In his question, as it appears in tomorrow's Sunday Magazine (not yet online), Kramer asks if it's okay to lie to his fiercely Jewish in-laws about whether a cooking pot he normally uses to prepare their dinner is kosher. Kramer admits to having used the pot to make some traif soup once, and his wife says he has to come clean or buy a new pot. It's a pretty classic "what you don't know can't hurt you" type of problem, and Cohen predictably advises Kramer to just be honest.

At the end of the column, though, he has a different idea: "There is another way to analyze your keeping this secret: you haven't. Not anymore."

It's a weird remark for Cohen to make considering the same could be said for almost anyone who has ever written in to The Ethicist under a real name, but it's weirder still in light of the Bob Novak-style mistake he admitted to last Sunday. As discussed, that was a pretty complicated situation, but the basic issue was that a creative writing teacher from Tuscaloosa named Wendy Rawlings had written a letter to The Ethicist and requested anonymity when informed that it would be published. Her name appeared anyway, and apparently caused quite a bit of grief within the University of Alabama creative writing department. In a correction that ran the following week, Cohen apologized for using her name, saying that he had "failed to see that request in her e-mail message." In an interview, he told Gawker Weekend that even though the woman had left analogous instructions on an answering machine in the Times Magazine office, the fact-checker did not hear it or possibly did not listen to the end. Either way, Rawlings was unmasked and feelings were hurt.
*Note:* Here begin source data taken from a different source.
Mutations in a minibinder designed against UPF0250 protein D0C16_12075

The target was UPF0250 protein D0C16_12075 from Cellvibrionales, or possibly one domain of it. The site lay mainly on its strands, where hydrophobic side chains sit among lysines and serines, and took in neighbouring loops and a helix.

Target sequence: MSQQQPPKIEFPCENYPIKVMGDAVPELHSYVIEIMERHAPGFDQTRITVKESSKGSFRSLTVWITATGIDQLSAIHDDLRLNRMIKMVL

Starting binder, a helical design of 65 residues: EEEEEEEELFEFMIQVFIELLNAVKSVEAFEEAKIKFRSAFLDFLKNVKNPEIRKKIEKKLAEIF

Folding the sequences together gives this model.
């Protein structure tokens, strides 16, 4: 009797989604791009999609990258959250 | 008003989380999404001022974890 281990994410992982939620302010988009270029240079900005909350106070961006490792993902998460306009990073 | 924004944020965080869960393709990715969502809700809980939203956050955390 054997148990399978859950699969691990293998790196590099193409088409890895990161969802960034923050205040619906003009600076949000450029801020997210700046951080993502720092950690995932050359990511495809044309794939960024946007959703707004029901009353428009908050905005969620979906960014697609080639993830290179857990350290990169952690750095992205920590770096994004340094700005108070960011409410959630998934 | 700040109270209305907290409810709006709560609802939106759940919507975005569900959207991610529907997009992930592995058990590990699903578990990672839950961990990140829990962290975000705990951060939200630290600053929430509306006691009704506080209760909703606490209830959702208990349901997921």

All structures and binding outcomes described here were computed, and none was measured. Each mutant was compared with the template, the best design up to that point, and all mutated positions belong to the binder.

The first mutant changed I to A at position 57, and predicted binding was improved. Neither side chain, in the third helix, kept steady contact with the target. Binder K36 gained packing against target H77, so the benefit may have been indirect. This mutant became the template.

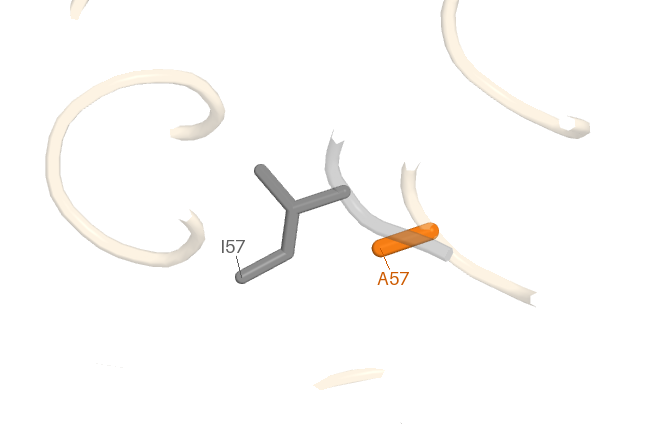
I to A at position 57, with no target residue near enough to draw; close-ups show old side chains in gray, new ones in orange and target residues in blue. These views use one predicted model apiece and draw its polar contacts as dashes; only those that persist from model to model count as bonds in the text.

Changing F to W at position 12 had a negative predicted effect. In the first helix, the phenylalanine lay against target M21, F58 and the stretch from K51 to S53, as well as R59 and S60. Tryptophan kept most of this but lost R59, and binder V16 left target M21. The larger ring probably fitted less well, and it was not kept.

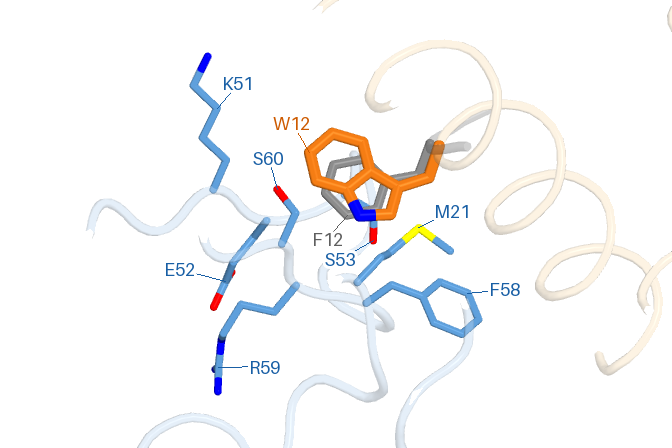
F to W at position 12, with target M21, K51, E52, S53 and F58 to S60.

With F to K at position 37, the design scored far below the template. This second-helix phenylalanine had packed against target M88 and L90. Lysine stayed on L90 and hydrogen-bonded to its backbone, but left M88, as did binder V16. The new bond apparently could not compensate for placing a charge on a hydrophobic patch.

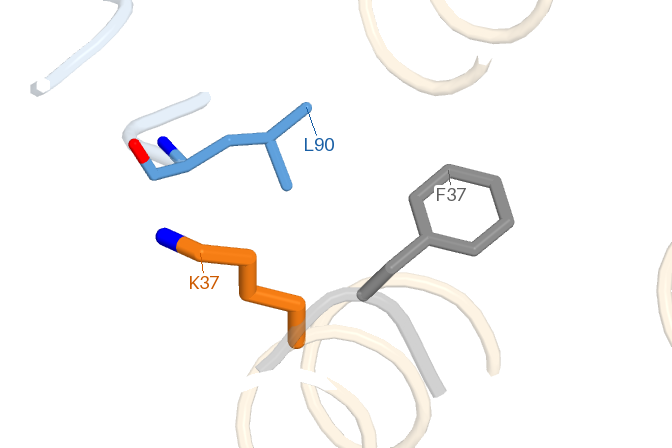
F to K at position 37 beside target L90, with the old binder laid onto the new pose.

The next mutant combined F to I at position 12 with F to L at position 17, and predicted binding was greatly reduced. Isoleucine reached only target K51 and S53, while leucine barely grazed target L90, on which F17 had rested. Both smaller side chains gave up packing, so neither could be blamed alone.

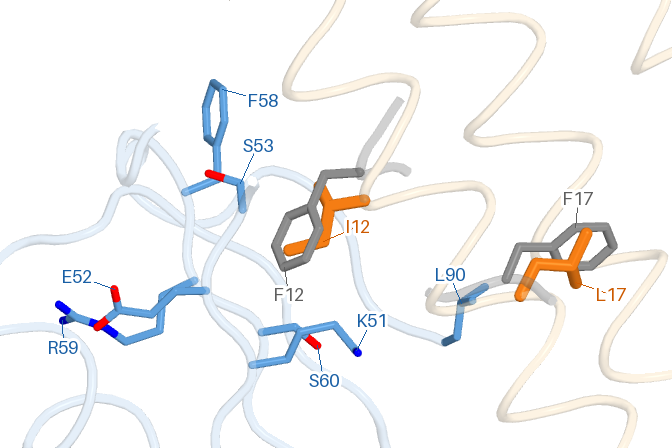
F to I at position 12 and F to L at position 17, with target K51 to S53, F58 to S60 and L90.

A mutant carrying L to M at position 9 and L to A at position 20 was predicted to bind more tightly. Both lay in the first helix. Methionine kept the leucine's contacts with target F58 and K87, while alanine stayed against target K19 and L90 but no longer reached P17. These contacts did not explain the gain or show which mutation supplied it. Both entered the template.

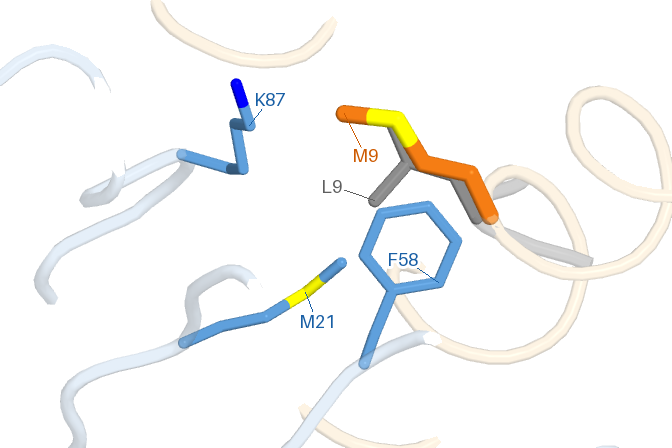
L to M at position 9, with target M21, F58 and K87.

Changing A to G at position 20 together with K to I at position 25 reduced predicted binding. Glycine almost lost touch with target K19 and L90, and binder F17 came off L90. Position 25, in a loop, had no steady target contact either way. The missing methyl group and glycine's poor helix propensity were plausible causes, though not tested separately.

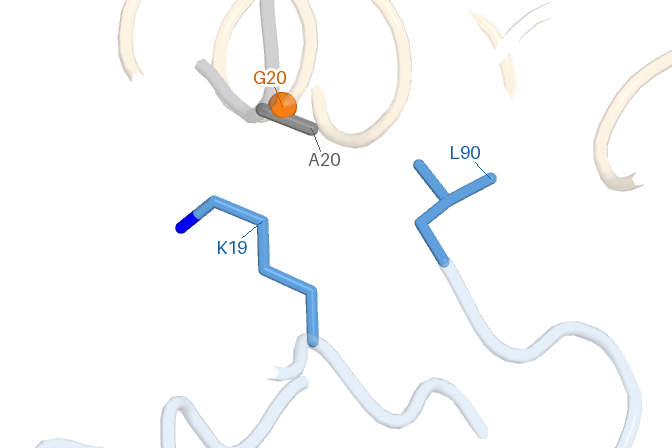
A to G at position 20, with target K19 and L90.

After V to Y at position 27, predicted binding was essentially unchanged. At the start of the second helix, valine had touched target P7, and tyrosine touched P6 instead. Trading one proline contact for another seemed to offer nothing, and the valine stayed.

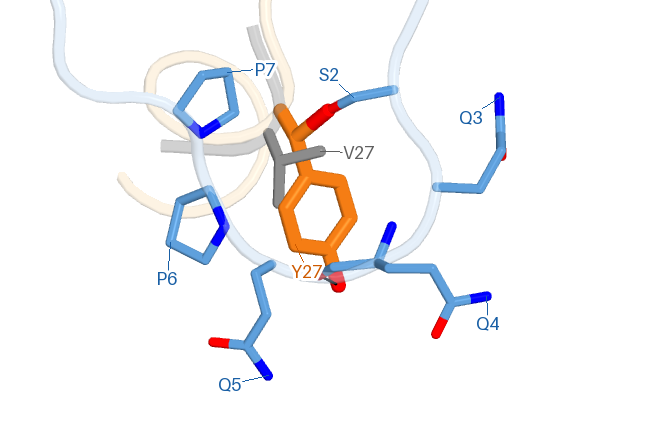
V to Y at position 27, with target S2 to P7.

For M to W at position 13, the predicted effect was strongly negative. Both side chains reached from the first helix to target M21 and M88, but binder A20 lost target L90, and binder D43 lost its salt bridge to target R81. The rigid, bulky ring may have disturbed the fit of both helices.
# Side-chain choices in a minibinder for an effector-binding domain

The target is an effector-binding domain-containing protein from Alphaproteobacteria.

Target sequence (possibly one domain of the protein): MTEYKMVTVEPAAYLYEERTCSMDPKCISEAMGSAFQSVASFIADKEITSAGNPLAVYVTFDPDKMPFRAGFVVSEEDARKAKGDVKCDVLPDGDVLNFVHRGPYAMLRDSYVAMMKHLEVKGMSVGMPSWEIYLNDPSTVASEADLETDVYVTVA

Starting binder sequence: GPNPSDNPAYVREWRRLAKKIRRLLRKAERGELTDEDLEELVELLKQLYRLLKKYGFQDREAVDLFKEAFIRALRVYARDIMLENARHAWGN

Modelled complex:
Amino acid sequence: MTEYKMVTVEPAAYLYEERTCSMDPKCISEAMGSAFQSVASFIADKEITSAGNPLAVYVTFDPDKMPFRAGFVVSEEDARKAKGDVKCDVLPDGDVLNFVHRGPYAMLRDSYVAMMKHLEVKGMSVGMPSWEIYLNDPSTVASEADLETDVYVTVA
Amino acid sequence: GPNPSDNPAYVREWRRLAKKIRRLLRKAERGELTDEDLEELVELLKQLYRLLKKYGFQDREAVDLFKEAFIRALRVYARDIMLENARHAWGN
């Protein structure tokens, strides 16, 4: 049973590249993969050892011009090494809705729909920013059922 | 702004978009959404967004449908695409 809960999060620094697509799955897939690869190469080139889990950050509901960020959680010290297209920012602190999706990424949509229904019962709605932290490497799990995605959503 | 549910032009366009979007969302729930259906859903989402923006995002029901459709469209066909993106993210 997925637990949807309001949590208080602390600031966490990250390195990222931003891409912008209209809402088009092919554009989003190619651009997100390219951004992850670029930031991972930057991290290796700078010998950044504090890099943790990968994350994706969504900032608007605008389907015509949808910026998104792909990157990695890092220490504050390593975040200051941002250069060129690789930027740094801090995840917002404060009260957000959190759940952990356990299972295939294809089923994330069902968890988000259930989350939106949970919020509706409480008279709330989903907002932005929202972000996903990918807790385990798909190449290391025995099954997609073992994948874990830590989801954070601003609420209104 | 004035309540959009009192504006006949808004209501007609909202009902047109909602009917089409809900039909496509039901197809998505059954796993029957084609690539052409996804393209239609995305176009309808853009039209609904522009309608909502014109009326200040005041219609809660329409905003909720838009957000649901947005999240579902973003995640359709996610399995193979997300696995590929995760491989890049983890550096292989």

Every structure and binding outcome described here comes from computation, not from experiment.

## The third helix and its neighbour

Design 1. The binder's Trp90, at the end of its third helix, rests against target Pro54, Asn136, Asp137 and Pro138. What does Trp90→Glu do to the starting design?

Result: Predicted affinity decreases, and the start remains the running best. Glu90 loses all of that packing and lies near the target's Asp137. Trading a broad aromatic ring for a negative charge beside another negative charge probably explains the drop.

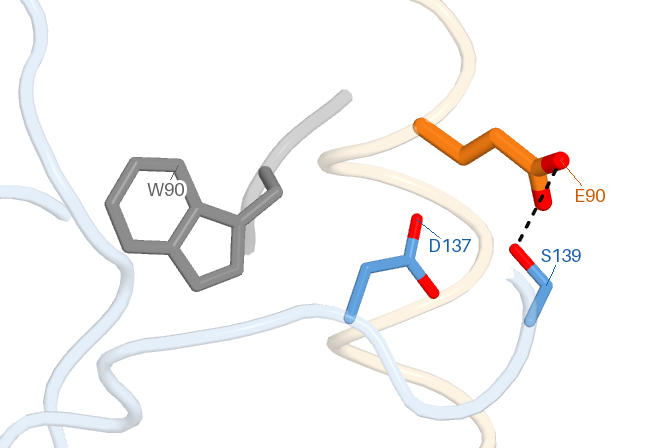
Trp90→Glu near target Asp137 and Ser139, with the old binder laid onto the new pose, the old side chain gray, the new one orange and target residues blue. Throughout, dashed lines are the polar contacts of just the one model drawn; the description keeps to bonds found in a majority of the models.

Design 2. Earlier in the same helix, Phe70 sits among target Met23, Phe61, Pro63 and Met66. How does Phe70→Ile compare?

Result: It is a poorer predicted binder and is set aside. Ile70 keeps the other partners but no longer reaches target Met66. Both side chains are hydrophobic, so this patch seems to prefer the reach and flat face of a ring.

The circumstances here are quite different: Kramer volunteered the use of his name, and as we found out this morning when we talked to him, he really didn't care if his in-laws found out about his scheme. "Anyone who knows me knows I'm an asshole, so it's really not a secret," he said. "If I had trouble with telling my in-laws that I used the pot, then I probably wouldn't have written to him in the first place."

Originally, though, Kramer had signed his letter "Reformed in Montclair," aping the traditional Dear Abby sign-off that the Times people apparently deemed too cutesy. When he heard that, Kramer told them his name was Moses Teitelbaum, who is the grand rabbi of the Satmar Hasidim. "Then I said, 'just kidding, put my real name.'"

And so they did. One wonders whether, at this rate, they will have that opportunity ever again.